DIRECTIONS: Among the records below, find the line with "Problem. The binder's M27" and the line with "Problem. The binder's I29, on". Set down both and every line between, exactly and with no pictures, but nothing else.

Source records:
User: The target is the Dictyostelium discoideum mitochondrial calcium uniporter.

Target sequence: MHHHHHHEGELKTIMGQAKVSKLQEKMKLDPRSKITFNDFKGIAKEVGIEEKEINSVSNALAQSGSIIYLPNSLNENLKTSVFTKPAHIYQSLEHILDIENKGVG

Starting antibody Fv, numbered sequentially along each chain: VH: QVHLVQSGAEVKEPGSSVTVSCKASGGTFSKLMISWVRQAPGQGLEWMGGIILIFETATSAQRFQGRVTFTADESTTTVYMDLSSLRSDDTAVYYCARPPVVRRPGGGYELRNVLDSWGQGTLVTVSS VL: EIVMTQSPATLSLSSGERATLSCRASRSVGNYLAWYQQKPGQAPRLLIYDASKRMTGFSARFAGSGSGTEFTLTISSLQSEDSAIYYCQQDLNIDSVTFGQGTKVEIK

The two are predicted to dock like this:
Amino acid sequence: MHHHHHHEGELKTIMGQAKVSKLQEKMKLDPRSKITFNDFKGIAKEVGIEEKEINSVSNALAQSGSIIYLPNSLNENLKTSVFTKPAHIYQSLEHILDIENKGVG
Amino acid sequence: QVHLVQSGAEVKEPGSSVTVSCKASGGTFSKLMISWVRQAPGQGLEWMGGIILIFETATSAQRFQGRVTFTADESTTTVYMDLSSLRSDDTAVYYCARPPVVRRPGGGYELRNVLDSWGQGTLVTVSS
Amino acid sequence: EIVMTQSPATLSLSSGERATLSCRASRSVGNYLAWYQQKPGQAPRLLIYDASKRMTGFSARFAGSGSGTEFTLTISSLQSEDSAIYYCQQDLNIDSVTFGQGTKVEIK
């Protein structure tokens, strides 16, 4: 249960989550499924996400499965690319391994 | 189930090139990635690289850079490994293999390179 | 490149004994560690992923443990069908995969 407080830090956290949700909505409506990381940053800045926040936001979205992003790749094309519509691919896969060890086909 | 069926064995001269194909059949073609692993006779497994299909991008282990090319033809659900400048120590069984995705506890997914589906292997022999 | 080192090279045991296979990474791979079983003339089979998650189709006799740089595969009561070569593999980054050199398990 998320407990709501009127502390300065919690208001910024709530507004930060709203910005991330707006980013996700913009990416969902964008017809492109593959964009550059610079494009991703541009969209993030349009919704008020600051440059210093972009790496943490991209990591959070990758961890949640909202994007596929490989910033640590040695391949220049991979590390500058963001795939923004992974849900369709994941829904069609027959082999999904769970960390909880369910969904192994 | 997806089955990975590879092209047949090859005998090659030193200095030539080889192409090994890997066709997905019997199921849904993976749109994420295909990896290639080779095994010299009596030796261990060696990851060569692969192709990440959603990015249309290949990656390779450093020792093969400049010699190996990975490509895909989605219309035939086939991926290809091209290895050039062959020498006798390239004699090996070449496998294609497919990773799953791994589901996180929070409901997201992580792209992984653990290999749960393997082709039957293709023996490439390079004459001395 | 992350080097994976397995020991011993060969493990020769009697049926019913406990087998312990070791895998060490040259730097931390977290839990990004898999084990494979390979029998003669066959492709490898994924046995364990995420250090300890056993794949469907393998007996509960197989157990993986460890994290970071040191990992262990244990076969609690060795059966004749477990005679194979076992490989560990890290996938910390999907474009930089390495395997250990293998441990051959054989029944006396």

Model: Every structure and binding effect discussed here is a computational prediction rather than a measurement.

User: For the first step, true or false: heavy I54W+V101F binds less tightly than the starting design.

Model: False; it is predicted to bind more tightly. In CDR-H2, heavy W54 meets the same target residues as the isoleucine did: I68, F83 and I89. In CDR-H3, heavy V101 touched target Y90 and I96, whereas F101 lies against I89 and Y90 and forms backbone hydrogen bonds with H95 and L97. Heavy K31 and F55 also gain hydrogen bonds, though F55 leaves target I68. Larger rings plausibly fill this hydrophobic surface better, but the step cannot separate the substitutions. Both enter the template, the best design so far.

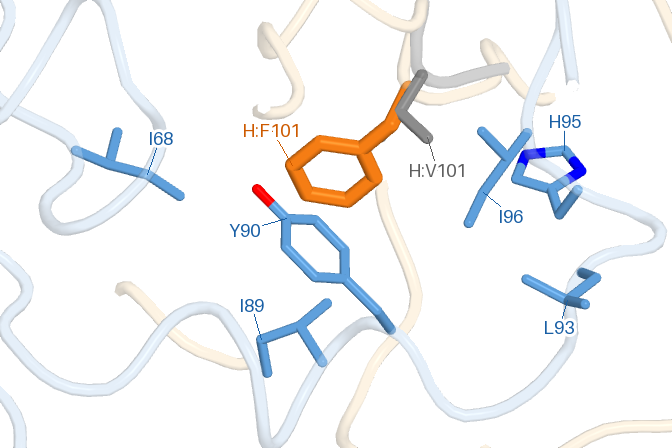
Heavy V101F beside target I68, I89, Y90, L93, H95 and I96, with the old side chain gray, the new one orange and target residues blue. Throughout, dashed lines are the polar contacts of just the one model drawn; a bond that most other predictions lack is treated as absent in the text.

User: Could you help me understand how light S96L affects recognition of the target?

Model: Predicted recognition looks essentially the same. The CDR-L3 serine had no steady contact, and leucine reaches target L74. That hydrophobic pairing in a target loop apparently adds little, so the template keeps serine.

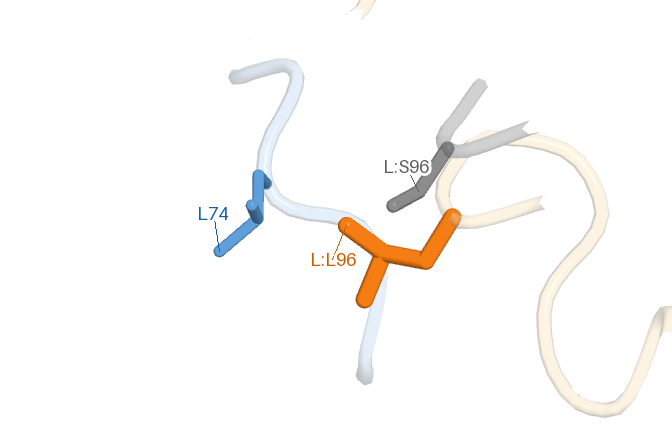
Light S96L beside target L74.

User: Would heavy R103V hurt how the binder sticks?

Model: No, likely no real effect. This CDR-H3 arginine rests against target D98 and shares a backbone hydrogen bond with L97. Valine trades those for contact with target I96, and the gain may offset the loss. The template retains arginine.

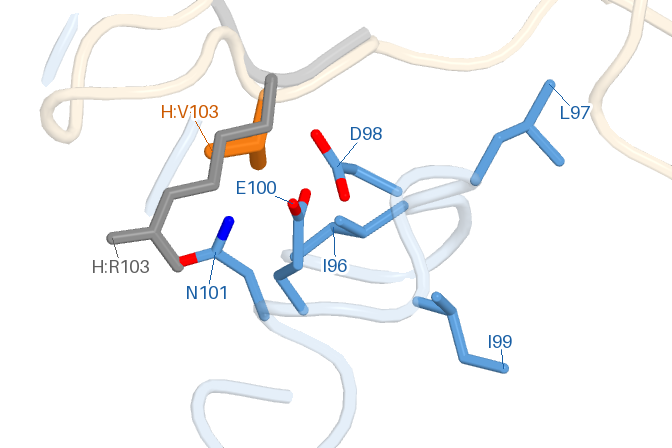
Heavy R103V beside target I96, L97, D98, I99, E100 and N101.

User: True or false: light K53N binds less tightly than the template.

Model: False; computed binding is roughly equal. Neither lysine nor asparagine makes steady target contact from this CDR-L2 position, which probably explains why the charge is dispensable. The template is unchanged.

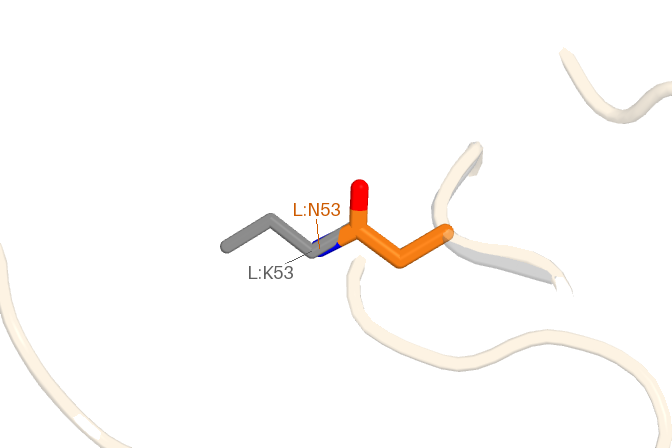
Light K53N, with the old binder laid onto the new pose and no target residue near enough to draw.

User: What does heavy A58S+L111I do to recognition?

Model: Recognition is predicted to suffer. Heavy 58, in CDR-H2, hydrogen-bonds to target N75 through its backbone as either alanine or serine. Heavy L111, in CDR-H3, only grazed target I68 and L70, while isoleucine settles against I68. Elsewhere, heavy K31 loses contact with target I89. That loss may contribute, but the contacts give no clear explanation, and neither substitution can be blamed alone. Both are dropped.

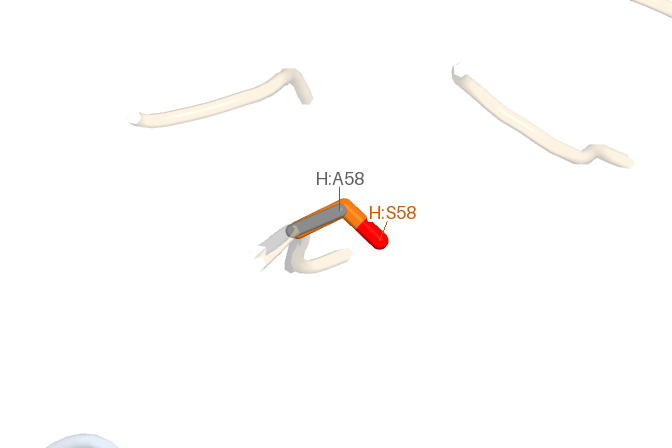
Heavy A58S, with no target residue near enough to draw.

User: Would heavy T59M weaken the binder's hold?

---

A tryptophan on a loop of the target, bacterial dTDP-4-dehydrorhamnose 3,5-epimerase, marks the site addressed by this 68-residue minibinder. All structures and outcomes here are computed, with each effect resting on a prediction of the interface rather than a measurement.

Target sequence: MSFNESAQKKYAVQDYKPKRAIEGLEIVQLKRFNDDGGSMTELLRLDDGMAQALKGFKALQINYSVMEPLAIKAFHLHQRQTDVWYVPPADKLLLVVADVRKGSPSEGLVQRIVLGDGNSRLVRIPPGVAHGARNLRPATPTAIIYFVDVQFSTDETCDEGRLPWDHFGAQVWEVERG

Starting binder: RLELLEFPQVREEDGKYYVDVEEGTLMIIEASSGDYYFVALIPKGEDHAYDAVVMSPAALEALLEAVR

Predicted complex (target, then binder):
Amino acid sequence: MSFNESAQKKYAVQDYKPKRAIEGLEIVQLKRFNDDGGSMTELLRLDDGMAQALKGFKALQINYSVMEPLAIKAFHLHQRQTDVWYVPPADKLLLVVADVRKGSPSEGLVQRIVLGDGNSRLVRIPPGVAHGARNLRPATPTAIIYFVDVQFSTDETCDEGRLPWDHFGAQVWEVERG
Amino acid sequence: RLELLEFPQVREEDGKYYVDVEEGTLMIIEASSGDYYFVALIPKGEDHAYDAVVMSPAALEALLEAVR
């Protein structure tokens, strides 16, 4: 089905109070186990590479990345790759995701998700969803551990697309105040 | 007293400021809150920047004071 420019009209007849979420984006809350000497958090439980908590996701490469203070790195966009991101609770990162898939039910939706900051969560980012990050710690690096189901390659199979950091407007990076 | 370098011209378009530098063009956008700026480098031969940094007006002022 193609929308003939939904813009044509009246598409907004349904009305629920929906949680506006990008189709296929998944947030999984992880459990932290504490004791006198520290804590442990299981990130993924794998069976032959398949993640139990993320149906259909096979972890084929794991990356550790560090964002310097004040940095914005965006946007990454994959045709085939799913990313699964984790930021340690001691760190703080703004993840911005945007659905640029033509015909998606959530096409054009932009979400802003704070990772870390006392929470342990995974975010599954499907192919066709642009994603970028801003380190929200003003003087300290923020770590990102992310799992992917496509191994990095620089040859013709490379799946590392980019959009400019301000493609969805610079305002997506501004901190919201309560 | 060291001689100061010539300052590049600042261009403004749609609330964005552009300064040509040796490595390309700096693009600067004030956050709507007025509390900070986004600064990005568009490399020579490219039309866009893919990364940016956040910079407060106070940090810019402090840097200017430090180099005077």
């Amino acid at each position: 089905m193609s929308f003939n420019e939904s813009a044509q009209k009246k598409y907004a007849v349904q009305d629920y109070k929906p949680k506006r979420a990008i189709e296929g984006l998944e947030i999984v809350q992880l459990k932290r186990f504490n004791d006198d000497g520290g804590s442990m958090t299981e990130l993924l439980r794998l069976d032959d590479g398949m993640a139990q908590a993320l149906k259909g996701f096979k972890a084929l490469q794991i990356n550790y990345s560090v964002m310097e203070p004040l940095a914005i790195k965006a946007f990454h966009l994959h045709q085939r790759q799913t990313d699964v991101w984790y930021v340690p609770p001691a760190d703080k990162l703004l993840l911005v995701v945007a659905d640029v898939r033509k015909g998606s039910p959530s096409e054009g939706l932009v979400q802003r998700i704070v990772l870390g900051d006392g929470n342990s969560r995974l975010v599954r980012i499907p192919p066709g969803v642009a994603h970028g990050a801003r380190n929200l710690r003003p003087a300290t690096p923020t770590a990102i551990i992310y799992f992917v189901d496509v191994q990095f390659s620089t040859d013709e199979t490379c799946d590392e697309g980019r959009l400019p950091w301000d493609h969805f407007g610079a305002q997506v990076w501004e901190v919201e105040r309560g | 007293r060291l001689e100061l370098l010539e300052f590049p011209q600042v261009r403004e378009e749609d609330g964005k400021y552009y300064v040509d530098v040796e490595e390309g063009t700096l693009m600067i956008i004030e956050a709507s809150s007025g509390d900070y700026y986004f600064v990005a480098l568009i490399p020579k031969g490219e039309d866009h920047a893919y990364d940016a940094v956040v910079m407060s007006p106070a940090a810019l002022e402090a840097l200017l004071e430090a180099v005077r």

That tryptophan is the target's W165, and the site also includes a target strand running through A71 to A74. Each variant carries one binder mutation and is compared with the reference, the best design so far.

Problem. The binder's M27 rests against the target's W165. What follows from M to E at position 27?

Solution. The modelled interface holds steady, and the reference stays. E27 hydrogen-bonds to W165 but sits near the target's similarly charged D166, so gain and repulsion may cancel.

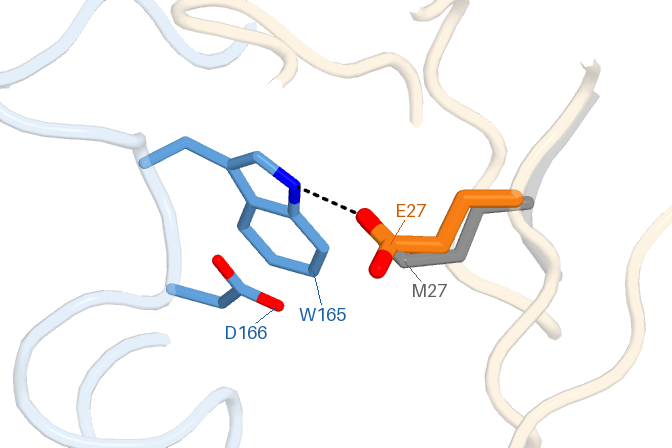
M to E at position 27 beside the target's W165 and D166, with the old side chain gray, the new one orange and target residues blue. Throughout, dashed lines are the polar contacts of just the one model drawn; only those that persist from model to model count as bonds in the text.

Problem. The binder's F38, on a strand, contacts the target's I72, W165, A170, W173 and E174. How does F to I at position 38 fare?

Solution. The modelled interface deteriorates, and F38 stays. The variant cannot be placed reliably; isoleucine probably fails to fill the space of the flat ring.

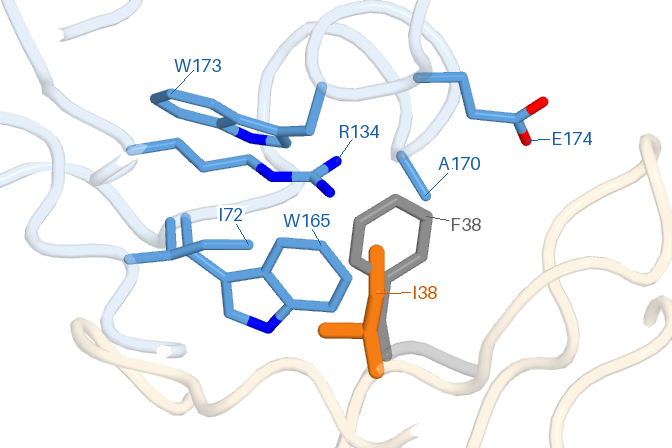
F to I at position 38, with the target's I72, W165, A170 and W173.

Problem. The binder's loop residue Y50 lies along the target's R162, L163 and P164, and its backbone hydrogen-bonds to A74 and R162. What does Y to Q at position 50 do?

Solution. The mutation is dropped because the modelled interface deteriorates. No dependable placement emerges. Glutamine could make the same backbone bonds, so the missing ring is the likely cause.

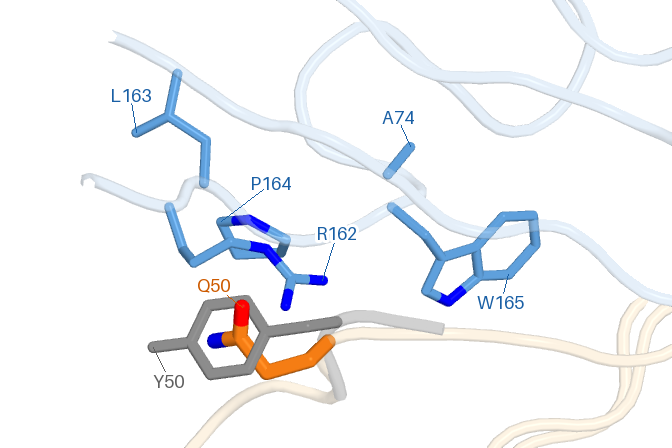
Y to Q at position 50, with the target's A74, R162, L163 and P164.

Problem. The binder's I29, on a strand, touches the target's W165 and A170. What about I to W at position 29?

EXERCISE RESULT:
Problem. The binder's M27 rests against the target's W165. What follows from M to E at position 27?

Solution. The modelled interface holds steady, and the reference stays. E27 hydrogen-bonds to W165 but sits near the target's similarly charged D166, so gain and repulsion may cancel.

M to E at position 27 beside the target's W165 and D166, with the old side chain gray, the new one orange and target residues blue. Throughout, dashed lines are the polar contacts of just the one model drawn; only those that persist from model to model count as bonds in the text.

Problem. The binder's F38, on a strand, contacts the target's I72, W165, A170, W173 and E174. How does F to I at position 38 fare?

Solution. The modelled interface deteriorates, and F38 stays. The variant cannot be placed reliably; isoleucine probably fails to fill the space of the flat ring.

F to I at position 38, with the target's I72, W165, A170 and W173.

Problem. The binder's loop residue Y50 lies along the target's R162, L163 and P164, and its backbone hydrogen-bonds to A74 and R162. What does Y to Q at position 50 do?

Solution. The mutation is dropped because the modelled interface deteriorates. No dependable placement emerges. Glutamine could make the same backbone bonds, so the missing ring is the likely cause.

Y to Q at position 50, with the target's A74, R162, L163 and P164.

Problem. The binder's I29, on a strand, touches the target's W165 and A170. What about I to W at position 29?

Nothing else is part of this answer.